Investir dans les cryptomonnaies nécessite à la fois prudence et aisance avec Internet. En effet, vous ne pouvez accéder à ces actifs qu’à travers des plates-formes d’échanges spécialisées, uniquement en ligne. Seul Coinhouse permet d’acheter ou vendre des bitcoins et 200 autres cryptomonnaies en se déplaçant physiquement à son comptoir (à Paris), mais c’est en fait un acteur en ligne qui vous accompagne dans votre démarche. Avant tout, il faut bien sélectionner votre intermédiaire.

L’offre est pléthorique. Mais il existe moins d’une dizaine d’acteurs de qualité qui respectent les normes de lutte contre le blanchiment d’argent et d’identification de leurs clients. Le plus célèbre est l’américaine Coinbase, avec une version en français, qui revendique 20 millions d’utilisateurs et 150 milliards de dollars échangés.
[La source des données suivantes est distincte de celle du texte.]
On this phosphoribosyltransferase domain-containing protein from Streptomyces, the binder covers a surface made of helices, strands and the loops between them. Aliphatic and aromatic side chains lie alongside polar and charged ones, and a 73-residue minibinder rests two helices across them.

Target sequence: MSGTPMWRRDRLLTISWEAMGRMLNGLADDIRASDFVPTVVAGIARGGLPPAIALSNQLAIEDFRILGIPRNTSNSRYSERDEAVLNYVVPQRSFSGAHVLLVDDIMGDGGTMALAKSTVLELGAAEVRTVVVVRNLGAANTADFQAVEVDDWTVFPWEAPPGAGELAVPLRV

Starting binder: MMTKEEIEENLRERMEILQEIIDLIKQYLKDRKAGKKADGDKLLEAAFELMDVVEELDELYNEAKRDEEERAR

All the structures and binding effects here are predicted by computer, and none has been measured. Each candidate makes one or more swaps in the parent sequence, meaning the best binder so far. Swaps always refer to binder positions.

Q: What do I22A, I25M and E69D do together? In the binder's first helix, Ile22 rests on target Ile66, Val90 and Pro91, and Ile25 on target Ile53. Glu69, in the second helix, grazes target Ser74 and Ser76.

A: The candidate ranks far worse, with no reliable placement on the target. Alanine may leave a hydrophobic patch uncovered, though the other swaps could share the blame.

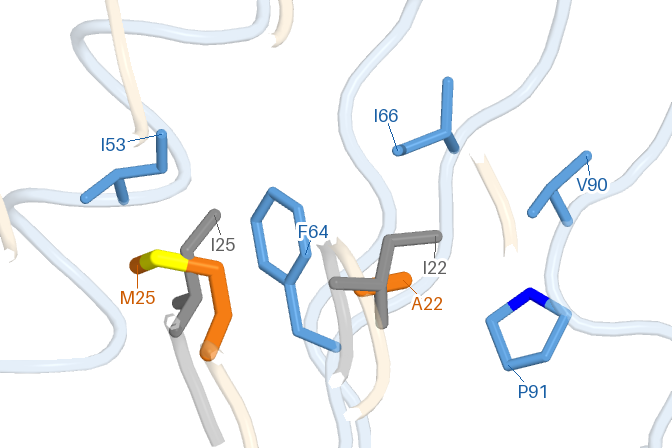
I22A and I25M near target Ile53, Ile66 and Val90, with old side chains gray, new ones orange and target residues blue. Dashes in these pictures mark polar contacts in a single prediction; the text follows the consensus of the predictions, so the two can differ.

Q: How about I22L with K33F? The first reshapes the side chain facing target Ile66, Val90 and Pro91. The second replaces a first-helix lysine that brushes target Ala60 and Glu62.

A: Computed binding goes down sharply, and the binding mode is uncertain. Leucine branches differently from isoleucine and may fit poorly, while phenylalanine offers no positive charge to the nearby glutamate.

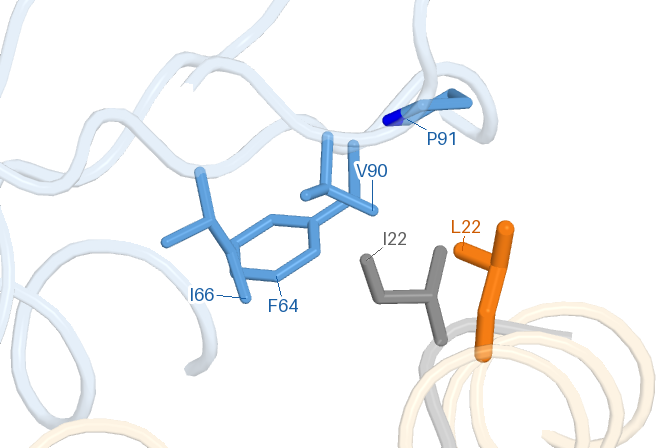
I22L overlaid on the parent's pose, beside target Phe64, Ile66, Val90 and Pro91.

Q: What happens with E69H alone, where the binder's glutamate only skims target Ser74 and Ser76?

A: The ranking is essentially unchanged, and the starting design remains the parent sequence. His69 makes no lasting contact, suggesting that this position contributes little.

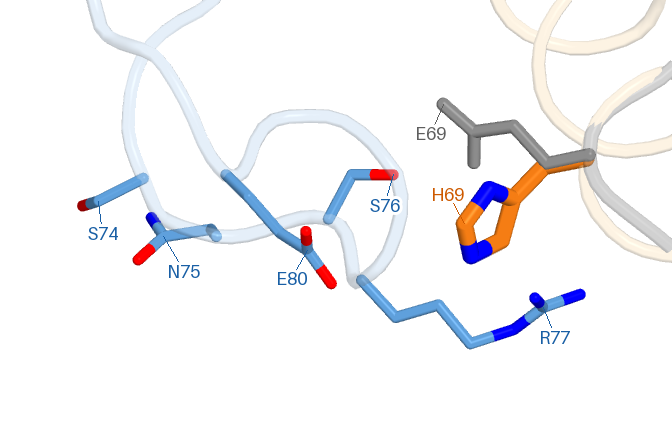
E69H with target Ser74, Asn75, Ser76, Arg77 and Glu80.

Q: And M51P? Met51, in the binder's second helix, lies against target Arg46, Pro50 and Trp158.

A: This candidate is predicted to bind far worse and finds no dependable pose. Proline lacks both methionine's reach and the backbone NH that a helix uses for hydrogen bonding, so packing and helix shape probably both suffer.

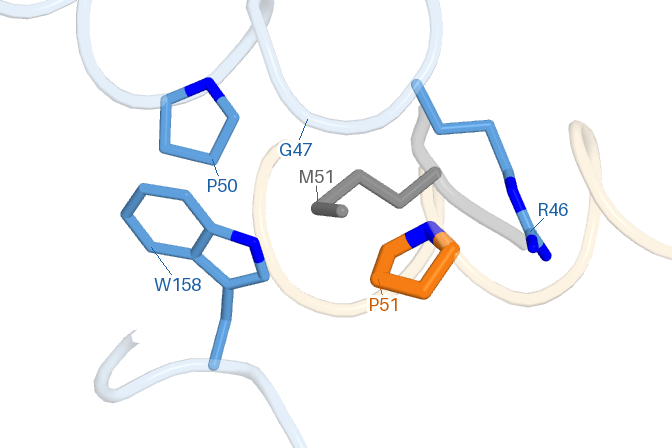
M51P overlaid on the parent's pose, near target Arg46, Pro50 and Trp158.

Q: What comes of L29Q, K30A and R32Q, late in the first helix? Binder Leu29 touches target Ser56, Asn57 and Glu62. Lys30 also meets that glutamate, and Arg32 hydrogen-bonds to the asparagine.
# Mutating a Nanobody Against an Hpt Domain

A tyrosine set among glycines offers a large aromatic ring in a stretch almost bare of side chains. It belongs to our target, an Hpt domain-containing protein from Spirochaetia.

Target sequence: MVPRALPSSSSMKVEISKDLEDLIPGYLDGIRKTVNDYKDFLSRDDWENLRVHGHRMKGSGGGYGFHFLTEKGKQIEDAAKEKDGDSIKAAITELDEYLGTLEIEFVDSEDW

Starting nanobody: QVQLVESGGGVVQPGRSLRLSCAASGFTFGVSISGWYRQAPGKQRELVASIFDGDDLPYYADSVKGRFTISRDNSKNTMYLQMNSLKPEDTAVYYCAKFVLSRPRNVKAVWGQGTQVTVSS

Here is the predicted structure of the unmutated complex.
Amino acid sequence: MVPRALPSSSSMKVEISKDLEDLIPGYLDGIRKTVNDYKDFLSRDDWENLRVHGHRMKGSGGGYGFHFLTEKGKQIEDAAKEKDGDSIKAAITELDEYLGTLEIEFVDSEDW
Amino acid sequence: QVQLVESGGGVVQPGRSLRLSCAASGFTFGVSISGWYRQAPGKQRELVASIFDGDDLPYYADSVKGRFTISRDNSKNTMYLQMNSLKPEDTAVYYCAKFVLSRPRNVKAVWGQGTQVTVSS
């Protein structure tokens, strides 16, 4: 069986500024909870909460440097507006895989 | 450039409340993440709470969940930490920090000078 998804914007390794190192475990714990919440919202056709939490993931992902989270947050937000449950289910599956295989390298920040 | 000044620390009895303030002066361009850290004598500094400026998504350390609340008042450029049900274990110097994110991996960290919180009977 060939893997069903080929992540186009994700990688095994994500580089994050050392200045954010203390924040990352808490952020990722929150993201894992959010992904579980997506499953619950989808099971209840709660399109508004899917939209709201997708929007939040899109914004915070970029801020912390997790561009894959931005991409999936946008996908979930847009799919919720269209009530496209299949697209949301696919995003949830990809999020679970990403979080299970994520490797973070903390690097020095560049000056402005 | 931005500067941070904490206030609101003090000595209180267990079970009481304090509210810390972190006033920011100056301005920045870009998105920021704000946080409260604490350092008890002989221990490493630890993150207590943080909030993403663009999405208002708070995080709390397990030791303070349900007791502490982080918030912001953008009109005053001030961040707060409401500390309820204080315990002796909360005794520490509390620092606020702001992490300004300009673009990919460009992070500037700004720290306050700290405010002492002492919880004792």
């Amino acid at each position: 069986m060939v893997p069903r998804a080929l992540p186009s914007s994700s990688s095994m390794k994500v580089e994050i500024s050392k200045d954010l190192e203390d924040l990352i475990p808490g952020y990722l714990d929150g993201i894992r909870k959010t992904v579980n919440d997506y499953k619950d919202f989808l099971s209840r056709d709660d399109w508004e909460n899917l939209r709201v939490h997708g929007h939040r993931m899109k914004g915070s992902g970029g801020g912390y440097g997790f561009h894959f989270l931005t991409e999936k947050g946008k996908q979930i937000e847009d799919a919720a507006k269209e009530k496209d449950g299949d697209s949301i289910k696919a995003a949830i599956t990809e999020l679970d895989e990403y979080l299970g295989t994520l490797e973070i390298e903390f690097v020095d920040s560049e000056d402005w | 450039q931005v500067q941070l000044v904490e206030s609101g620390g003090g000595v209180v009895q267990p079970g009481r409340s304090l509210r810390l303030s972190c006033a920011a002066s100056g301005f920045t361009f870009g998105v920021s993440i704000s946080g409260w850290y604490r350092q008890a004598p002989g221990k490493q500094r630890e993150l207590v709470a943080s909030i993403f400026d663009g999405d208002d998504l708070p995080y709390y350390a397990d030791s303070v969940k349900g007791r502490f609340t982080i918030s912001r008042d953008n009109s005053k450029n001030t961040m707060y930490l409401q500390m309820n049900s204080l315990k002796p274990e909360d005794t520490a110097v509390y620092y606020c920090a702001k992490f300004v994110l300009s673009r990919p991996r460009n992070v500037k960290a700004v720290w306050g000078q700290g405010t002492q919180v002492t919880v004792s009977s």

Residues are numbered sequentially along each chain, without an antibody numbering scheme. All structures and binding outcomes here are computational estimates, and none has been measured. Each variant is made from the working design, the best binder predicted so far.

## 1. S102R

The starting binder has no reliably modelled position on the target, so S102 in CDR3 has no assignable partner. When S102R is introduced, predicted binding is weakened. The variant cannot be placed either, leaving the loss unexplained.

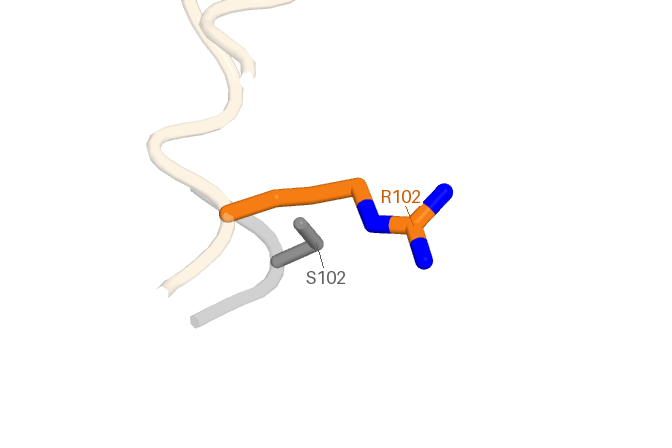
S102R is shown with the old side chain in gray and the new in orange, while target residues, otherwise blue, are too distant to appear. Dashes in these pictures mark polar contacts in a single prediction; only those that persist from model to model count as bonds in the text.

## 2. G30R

D’autres sites américains, dont les informations ne sont disponibles qu’en anglais, se démarquent, par exemple Poloniex ou Kraken. Certaines plates-formes créées en France figurent dans ce top 10, comme Coinhouse et Paymium. Concrètement, vous devez ouvrir un compte pour ensuite avoir accès à votre portefeuille numérique et effectuer des transactions. Les plates-formes facturent de 2 à 10 % de commissions sur les sommes échangées. Ces frais sont généralement dégressifs en fonction du montant placé et du mode de paiement (virement, le moins cher, ou carte bancaire).

Quelle est la fiscalité ?

La fiscalité dépend de l’utilisation que vous faites des crypto-actifs. Initialement, le fisc considérait que les gains entraient dans le cadre des bénéfices industriels et commerciaux (BIC) pour un usage habituel (soit une taxation jusqu’à 66,2 % pour les plus gros contribuables) ou dans la catégorie des bénéfices non commerciaux pour un usage occasionnel. Mais une décision du Conseil d’Etat du 26 avril 2018 a précisé que les gains tirés de la cession de crypto-actifs à titre occasionnel devaient relever du régime des plus-values sur biens meubles (soit une taxation à 36,2 % mais avec plusieurs abattements possibles). L’article 41 de la loi de finances pour 2019 instaure désormais dans ce cas le prélèvement forfaitaire unique de 30 %, avec un abattement sur les 305 premiers euros de cession.